= 1976 Davis Cup Americas Zone =

International tennis competition

The Americas Zone was one of the three regional zones of the 1976 Davis Cup.

This year's tournament saw all teams in the Americas Zone competing in one single bracket, with the previous North & Central America and South America sub-zones, and subsequently the Americas Inter-Zonal final, being eliminated. This brought the Americas Zone in line with the outline of the other zones, with the previous year's Americas sub-zone champions progressing to the new Americas main draw semifinals.

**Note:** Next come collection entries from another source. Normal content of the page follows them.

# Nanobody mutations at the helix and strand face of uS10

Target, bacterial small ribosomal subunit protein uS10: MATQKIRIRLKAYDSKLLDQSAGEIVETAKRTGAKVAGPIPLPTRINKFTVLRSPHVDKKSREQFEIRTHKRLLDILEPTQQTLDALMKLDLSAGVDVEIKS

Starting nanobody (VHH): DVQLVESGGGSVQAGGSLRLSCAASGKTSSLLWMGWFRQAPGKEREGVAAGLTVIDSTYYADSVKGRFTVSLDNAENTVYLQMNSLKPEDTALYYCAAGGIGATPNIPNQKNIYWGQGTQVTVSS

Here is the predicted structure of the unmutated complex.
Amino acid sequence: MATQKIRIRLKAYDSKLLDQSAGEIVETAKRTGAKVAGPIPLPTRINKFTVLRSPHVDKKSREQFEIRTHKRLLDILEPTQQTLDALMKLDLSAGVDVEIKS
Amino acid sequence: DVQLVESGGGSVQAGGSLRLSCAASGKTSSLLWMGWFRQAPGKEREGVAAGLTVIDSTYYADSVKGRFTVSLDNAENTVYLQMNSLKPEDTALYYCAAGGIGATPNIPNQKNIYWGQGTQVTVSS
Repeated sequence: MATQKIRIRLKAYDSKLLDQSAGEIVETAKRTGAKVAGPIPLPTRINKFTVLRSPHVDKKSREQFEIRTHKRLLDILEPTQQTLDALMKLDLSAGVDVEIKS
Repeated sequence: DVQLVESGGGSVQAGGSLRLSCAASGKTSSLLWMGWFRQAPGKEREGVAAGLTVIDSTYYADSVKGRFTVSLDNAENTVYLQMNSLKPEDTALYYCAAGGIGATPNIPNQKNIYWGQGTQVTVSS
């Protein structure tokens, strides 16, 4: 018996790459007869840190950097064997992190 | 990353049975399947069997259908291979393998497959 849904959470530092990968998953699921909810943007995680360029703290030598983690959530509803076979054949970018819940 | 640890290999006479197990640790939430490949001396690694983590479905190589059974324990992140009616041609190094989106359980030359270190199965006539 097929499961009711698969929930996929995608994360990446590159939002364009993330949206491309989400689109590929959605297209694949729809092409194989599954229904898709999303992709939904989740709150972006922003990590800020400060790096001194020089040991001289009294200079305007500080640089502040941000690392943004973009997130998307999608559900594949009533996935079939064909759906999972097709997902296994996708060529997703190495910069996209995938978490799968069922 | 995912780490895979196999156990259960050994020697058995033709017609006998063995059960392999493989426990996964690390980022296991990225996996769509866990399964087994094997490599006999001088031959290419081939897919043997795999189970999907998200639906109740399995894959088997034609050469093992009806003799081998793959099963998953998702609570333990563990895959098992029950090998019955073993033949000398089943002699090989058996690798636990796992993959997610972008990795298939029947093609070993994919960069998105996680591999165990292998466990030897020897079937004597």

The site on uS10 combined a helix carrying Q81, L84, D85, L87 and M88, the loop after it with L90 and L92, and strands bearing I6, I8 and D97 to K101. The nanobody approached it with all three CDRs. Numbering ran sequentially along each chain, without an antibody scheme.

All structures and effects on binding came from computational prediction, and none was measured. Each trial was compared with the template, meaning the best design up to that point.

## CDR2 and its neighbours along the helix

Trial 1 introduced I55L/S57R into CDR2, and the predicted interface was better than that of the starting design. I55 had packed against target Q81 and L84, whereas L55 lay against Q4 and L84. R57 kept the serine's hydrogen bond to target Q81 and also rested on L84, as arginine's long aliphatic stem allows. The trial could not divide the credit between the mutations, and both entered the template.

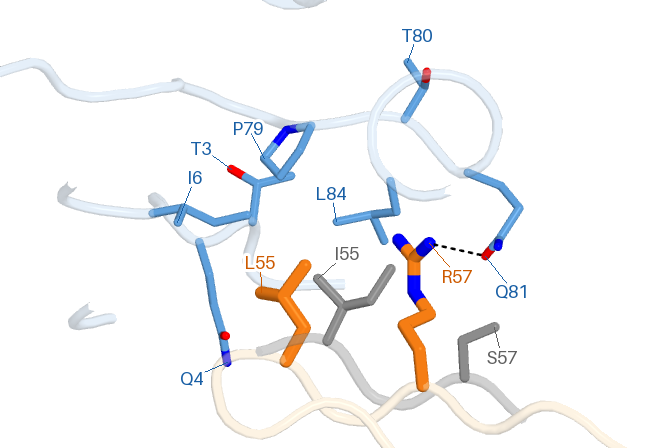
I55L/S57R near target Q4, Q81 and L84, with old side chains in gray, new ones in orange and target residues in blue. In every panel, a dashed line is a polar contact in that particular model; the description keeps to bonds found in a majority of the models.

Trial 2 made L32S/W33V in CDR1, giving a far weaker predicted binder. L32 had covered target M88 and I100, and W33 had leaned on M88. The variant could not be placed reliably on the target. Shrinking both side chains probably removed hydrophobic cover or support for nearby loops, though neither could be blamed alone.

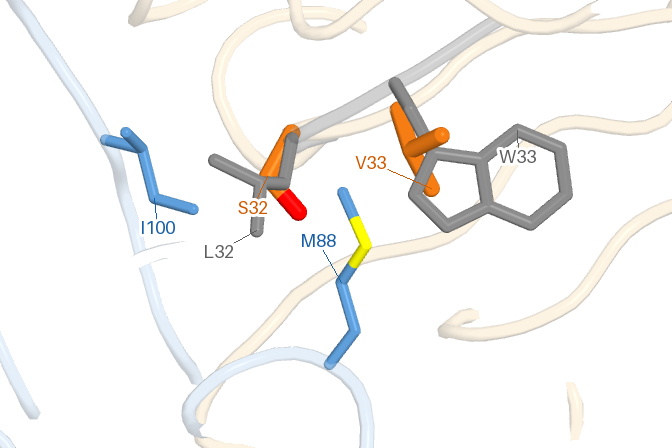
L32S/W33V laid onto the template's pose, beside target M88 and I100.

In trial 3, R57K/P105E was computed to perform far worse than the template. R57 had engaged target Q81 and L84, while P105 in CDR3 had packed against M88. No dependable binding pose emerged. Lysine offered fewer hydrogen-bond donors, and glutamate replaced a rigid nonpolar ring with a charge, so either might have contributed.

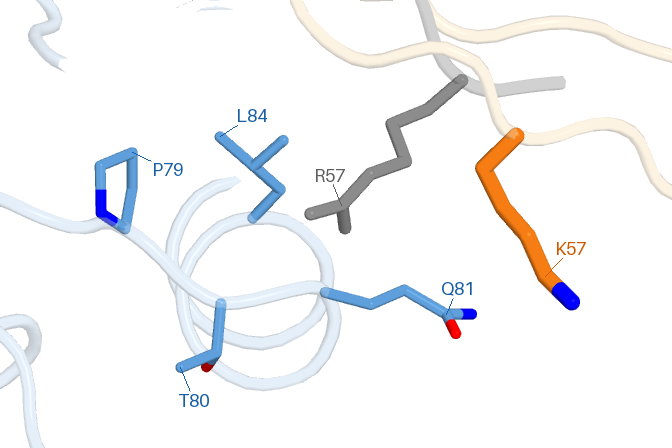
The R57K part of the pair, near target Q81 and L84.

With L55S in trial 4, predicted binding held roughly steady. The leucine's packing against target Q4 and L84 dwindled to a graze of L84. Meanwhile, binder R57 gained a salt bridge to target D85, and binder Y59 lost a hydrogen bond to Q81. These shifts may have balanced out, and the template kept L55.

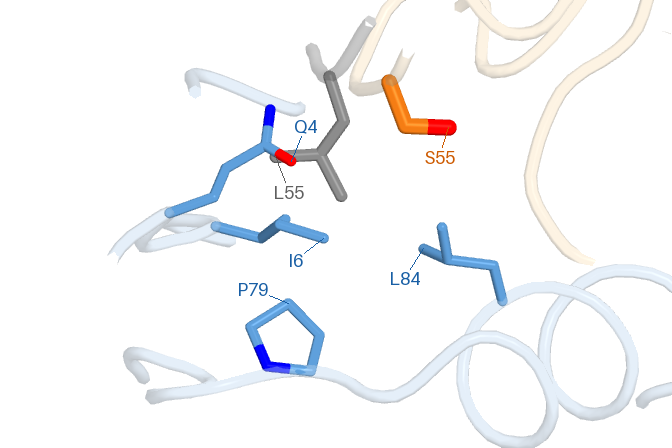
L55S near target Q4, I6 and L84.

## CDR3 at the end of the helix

14 teams entered the Americas Zone in total, with 12 teams competing in the preliminary rounds to advance to the main draw and join the previous year's finalists South Africa and Chile. The winner of the main draw went on to compete in the Inter-Zonal Zone against the winners of the Eastern Zone and Europe Zone.

Chile defeated South Africa in the final and progressed to the Inter-Zonal Zone.

==Preliminary rounds==

===First round===
Mexico vs. Caribbean/West Indies

Canada vs. Colombia

Peru vs. Uruguay

===Qualifying round===
United States vs. Venezuela

Mexico vs. Canada

Brazil vs. Peru

Ecuador vs. Argentina

==Main draw==

===Quarterfinals===
Mexico vs. United States

Argentina vs. Brazil

===Semifinals===
South Africa vs. Mexico

For the second year in succession, due to their opposition to the apartheid policies of the South African government, Mexico withdrew from their tie against South Africa. As a result Mexico defaulted the tie and South Africa were declared the winners by default.